> [Supplied records]:
Content starts

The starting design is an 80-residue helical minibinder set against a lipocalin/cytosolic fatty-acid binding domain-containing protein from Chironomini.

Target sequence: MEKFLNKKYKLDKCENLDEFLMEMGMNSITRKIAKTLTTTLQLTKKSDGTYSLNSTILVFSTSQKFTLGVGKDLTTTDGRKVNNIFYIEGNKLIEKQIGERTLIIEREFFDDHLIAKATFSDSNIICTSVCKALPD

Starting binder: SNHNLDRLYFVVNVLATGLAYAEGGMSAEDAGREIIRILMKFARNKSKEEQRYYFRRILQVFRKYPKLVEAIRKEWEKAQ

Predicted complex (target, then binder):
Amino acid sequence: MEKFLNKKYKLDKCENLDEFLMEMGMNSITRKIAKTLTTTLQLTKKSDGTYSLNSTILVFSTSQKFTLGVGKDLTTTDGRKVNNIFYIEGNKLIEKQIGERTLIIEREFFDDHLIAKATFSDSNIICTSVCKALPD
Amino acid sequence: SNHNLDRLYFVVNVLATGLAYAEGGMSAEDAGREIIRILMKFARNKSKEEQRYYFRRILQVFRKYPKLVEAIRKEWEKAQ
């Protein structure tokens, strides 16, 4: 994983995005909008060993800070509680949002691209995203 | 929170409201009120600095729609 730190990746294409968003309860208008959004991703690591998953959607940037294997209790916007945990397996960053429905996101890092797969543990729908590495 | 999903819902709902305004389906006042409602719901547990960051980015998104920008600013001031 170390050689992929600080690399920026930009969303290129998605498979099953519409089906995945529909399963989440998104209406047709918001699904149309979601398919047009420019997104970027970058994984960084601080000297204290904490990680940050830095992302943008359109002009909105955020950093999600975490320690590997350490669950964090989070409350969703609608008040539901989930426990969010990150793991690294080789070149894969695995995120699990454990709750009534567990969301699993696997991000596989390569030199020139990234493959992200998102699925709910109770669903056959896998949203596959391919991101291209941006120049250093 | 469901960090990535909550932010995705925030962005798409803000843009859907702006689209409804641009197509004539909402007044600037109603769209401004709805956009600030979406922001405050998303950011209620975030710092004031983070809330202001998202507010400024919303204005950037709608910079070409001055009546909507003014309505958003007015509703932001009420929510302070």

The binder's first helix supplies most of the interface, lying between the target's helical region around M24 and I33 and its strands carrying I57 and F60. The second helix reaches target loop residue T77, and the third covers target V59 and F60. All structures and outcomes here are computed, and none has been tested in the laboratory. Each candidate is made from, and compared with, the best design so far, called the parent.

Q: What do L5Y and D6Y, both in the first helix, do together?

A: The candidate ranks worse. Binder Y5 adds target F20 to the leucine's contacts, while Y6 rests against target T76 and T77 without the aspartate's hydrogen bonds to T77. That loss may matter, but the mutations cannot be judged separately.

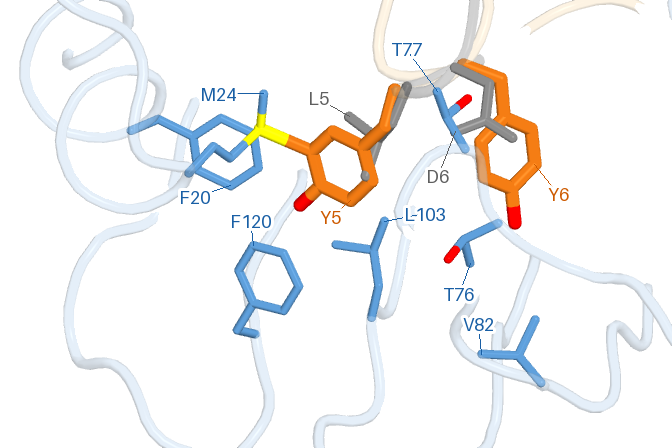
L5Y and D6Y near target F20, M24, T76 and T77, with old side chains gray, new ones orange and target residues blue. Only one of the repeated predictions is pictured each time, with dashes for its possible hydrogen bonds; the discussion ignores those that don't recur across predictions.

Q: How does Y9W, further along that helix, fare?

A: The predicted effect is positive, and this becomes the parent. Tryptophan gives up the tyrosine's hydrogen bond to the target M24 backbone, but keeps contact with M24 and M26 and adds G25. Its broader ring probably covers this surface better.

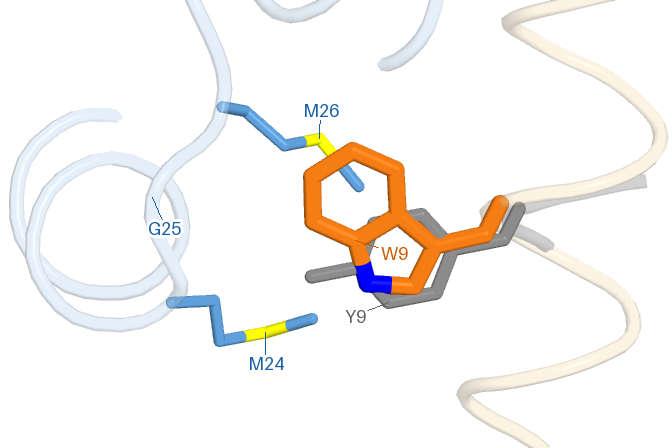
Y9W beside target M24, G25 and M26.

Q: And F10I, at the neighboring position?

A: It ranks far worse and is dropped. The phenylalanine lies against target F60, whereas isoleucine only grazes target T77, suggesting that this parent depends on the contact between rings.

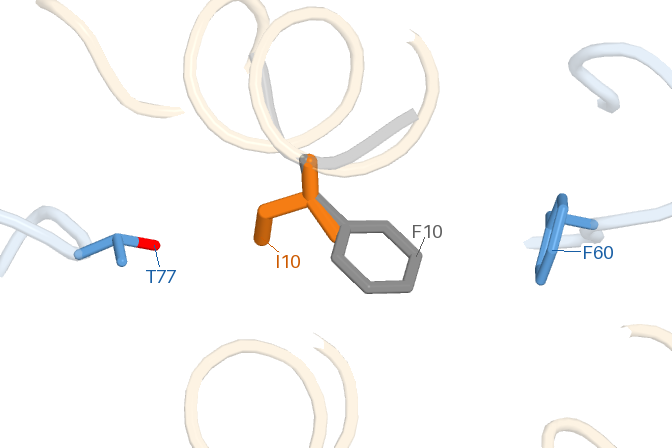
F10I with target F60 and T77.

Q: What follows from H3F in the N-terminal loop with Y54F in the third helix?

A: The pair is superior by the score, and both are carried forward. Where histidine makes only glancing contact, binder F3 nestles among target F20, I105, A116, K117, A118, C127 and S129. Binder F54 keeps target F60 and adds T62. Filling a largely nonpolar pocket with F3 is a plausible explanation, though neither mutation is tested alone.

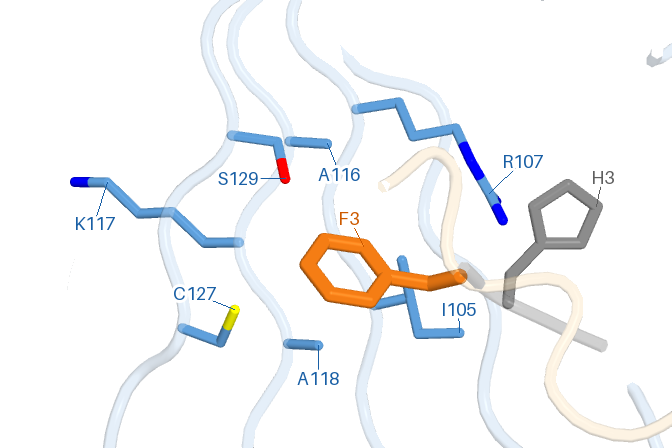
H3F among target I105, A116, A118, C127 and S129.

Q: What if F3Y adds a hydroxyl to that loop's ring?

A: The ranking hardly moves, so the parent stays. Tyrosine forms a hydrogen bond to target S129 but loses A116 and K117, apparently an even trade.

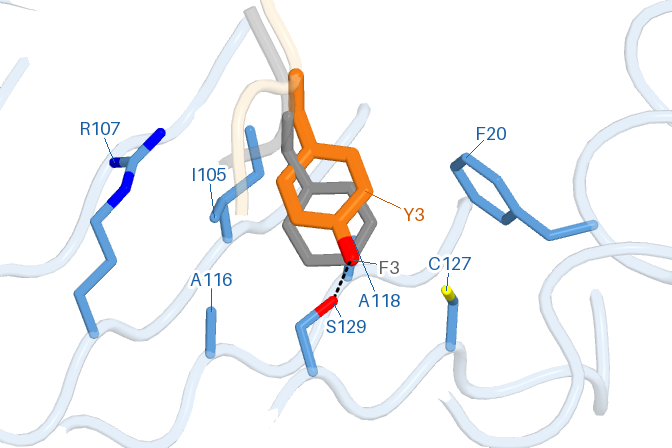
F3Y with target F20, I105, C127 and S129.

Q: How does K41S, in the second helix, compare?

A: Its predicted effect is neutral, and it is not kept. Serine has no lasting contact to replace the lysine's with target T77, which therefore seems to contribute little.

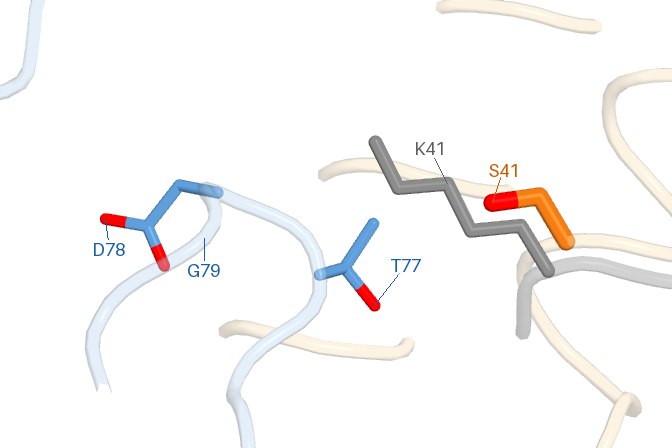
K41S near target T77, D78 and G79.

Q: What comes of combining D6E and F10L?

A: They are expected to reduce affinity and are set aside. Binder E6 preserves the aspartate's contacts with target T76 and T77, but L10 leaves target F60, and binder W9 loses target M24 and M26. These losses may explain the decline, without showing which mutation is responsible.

Content ends

> [What is needed]: Starting at the line above that holds "A: The predicted", repeat every line exactly down to and including the line that holds "Q: And F10I, at the neighboring position?", then stop. Do not carry over any pictures.

> [Exercise solution]:
A: The predicted effect is positive, and this becomes the parent. Tryptophan gives up the tyrosine's hydrogen bond to the target M24 backbone, but keeps contact with M24 and M26 and adds G25. Its broader ring probably covers this surface better.

Y9W beside target M24, G25 and M26.

Q: And F10I, at the neighboring position?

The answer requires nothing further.